# Course:CPSC312-2017-Linear Regression

## Linear Regression

Authors: Trevor Stokvis, Kevin Lapeyre

### What is the problem?

State the general problem. If applicable, tell us what information you will use, e.g., a link to some web site that provides the information you used.

Linear regression is a method used to fit a line to a data set that can then be used to make predictions for new data points. We will be creating a predict function that takes a list of numbers of size d (representing the new data point) and a list of list of numbers of size n by (d+1), where the data set is ((y1|x1),(y2|x2)...(yn|xn)). Using the data set and the new data point, the program will predict y_hat given the new data point x_hat.

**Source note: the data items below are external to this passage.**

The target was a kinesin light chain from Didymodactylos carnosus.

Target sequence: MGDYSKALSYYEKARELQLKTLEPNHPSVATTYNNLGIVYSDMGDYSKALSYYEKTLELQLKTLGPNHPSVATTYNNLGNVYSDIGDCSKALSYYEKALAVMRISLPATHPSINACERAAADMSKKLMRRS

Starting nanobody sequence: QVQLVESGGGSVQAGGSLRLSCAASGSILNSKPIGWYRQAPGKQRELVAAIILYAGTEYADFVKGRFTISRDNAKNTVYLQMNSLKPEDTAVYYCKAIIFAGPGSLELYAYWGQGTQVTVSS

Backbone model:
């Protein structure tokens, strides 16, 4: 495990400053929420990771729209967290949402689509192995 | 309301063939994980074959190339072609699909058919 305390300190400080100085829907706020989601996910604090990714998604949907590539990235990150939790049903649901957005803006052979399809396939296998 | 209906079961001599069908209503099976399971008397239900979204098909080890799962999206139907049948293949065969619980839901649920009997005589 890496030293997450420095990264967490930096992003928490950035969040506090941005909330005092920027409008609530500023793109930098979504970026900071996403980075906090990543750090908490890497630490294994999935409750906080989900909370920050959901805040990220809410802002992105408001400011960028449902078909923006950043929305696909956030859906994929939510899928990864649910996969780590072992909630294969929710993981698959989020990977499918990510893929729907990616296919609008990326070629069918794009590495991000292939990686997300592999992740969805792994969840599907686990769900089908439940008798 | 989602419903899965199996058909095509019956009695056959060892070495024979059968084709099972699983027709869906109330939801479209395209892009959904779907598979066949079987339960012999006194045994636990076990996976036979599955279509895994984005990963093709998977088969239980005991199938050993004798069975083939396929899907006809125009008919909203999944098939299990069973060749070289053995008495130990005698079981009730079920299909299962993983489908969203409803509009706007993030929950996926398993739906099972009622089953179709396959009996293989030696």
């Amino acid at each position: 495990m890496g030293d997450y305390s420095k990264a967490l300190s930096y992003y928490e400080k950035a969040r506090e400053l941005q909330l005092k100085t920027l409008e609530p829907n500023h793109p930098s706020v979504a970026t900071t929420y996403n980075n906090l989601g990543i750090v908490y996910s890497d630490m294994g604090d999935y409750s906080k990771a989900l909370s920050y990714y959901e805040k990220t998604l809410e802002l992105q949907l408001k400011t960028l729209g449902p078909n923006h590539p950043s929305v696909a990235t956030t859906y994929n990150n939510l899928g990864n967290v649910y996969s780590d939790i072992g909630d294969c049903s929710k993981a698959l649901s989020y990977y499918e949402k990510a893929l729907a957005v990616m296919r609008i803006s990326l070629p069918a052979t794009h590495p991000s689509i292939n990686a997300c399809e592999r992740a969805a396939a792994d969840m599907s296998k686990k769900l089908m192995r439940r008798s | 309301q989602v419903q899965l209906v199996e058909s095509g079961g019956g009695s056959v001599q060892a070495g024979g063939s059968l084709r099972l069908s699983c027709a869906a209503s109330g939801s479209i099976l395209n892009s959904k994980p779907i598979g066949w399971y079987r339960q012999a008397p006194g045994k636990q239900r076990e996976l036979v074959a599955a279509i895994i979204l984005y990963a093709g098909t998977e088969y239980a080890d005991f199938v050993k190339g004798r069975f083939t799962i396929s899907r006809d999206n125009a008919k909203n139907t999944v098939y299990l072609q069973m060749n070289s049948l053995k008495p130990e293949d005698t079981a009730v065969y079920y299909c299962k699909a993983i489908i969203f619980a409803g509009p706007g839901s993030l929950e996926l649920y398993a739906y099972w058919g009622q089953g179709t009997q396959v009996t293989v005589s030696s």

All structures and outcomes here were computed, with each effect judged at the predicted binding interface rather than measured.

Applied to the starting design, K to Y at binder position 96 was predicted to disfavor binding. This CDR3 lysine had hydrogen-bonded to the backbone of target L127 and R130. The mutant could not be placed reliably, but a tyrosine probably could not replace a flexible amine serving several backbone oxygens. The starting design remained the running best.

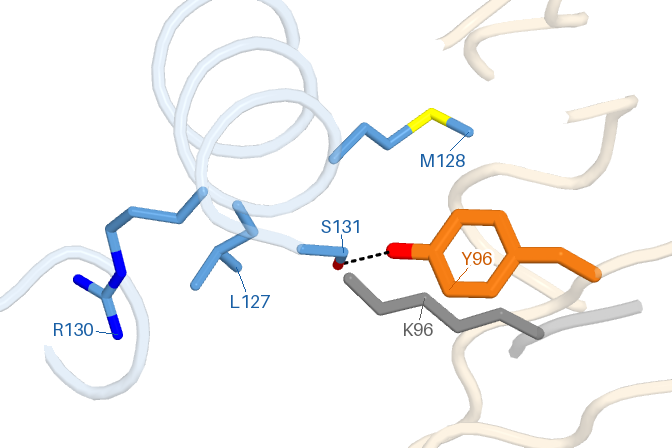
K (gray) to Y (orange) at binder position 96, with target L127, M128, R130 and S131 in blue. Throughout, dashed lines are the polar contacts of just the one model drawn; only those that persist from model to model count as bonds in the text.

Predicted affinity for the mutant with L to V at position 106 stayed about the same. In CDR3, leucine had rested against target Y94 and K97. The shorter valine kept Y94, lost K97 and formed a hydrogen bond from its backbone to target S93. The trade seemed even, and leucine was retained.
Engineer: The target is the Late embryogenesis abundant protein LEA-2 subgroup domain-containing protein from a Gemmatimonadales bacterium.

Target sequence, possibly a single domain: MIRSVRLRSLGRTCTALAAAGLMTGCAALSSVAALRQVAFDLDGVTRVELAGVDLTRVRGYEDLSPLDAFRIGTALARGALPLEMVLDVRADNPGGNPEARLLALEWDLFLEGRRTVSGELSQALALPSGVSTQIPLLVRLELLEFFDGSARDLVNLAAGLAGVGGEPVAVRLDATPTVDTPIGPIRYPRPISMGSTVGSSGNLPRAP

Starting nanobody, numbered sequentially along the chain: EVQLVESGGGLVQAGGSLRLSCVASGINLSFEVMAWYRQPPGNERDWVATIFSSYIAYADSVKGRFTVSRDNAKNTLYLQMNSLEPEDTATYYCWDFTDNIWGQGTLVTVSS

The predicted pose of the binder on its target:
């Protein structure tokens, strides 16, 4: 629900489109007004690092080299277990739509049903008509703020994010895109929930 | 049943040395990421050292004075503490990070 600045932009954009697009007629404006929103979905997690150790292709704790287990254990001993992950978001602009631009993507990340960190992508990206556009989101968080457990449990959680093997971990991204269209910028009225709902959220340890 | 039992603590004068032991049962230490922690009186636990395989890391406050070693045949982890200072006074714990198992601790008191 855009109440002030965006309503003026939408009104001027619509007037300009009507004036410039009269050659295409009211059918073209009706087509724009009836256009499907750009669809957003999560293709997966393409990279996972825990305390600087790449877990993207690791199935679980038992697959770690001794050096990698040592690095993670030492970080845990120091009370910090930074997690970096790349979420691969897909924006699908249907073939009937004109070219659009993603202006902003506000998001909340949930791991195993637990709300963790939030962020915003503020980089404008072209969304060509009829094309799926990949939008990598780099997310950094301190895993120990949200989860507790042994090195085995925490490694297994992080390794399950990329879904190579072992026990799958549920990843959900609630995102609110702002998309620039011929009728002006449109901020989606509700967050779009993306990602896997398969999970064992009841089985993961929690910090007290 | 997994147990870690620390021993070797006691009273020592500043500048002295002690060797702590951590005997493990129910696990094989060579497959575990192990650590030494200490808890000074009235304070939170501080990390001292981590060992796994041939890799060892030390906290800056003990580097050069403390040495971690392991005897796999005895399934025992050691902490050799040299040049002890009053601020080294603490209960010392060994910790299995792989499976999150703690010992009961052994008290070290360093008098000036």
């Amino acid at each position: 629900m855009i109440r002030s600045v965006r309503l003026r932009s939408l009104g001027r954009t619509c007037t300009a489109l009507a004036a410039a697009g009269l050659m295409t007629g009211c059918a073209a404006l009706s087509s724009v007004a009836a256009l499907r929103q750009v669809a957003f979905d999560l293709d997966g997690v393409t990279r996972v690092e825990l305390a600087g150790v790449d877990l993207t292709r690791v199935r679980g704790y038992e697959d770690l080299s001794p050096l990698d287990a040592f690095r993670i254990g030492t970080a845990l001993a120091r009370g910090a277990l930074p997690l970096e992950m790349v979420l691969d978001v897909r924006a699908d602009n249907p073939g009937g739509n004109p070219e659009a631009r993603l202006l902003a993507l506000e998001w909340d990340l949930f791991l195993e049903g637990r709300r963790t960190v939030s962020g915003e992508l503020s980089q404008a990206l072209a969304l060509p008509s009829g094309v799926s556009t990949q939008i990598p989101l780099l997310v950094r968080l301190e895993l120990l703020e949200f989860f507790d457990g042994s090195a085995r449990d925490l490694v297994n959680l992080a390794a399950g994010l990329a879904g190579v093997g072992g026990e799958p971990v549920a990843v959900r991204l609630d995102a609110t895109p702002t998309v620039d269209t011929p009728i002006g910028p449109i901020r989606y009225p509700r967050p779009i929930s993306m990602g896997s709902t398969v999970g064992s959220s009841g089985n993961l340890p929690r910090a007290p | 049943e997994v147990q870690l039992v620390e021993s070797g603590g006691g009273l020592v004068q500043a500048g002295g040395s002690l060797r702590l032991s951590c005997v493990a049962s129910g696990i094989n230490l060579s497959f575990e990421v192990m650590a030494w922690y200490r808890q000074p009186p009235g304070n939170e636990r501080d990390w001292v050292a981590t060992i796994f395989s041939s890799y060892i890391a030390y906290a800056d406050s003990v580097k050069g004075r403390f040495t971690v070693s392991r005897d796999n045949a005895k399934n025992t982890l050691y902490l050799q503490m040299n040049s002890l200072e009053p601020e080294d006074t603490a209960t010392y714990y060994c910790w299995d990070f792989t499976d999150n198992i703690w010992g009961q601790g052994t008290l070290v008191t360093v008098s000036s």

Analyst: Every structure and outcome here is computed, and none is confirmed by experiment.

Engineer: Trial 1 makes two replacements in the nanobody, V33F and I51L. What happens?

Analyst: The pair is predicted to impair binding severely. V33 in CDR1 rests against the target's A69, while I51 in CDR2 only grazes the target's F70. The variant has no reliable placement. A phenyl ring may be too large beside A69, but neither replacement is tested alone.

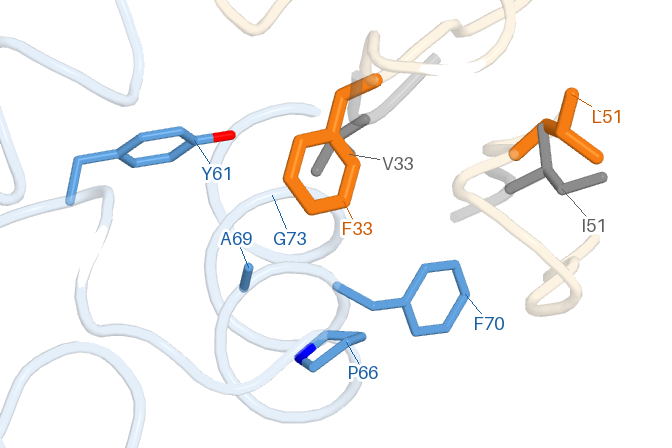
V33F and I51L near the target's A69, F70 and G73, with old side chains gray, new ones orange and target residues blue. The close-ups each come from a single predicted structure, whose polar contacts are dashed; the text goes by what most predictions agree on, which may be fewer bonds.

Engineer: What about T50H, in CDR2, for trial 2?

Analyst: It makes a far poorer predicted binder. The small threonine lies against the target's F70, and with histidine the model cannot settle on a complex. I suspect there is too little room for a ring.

### What is the something extra?

What is the in-depth aspect you will do? If the problem is related to some other groups, tell us how they fit together. If in doubt, include it.

We will be using multiple same length lists to represent rows in a matrix. To solve this problem we will need to build several matrix operations including matrix multiplication, inversion, adjudication and transposition. We will be calculating our "betas" by the following formula: B = inv(trans(X)*X) * trans(X) * y. This will give us a vector (a list of one value lists), B. To calculate the prediction is found multiplying B*x_hat, with the out come being a single value-- our estimated prediction y_hat.